In experimental work the results of one or more observations may be missing. An agricultural plot may be trampled, an animal may die, a test tube may be dropped, or a machine may break down. When missing values occur, the usual method of computing the various sums of squares cannot be used unless the missing values are first estimated from the existing data. Cornish' obtained a specific formula for a single missing value and an iterative procedure for several missing values by minimising the error sum of squares. He also showed that the resulting treatment sum of squares had a positive bias and how to eliminate it. Wilkinson3 obtained a general procedure for estimating missing values which involves the solutions of matrix equations.

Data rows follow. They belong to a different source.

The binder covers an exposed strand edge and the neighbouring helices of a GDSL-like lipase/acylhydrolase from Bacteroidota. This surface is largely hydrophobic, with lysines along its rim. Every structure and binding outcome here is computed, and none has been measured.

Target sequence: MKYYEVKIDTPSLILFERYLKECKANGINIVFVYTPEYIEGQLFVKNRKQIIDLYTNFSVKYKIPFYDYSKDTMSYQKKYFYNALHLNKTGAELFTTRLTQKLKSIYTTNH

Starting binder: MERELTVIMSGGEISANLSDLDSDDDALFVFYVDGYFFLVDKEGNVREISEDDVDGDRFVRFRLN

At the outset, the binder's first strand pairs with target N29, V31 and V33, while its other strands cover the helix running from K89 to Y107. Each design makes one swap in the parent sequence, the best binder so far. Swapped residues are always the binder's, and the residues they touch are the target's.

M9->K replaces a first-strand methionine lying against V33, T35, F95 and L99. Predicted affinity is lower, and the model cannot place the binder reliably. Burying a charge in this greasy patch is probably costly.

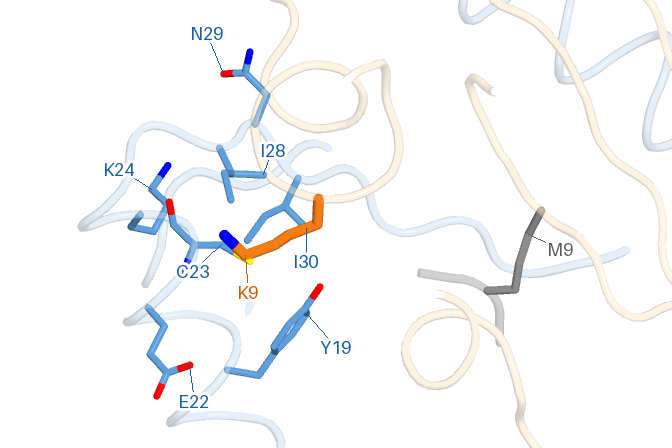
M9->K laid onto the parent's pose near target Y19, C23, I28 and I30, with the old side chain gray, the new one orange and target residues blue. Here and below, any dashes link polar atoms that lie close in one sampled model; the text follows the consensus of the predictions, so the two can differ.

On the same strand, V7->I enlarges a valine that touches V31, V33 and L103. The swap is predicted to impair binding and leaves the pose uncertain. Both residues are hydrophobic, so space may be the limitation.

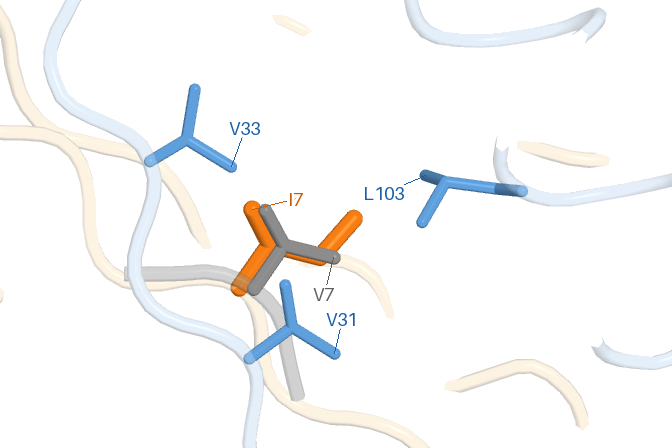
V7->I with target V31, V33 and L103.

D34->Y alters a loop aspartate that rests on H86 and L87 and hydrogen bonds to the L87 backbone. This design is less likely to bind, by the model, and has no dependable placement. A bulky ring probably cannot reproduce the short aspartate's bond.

The method of Glenn and Kramer2 may also be used by considering that a balanced incomplete block design is a randomised block design with missing observations, but this procedure would require the estimation of a large number of missing values. This paper will deal with the estimation of several missing values in a balanced incomplete block design by minimising the error sum of squares. Explicit formulae for each value missing will be derived for many special cases and a completely general solution will be given. These formulae may prove to be less tedious in application than the ones now available. A direct method of analysis of the augmented data, not requiring a correction for bias in the treatment sum of squares, will be given. It should be noted that, by estimating missing values, the symmetry in the design is restored, but the estimates serve only to expedite analysis of the data; they do not by any means restore the information lost in the missing observations.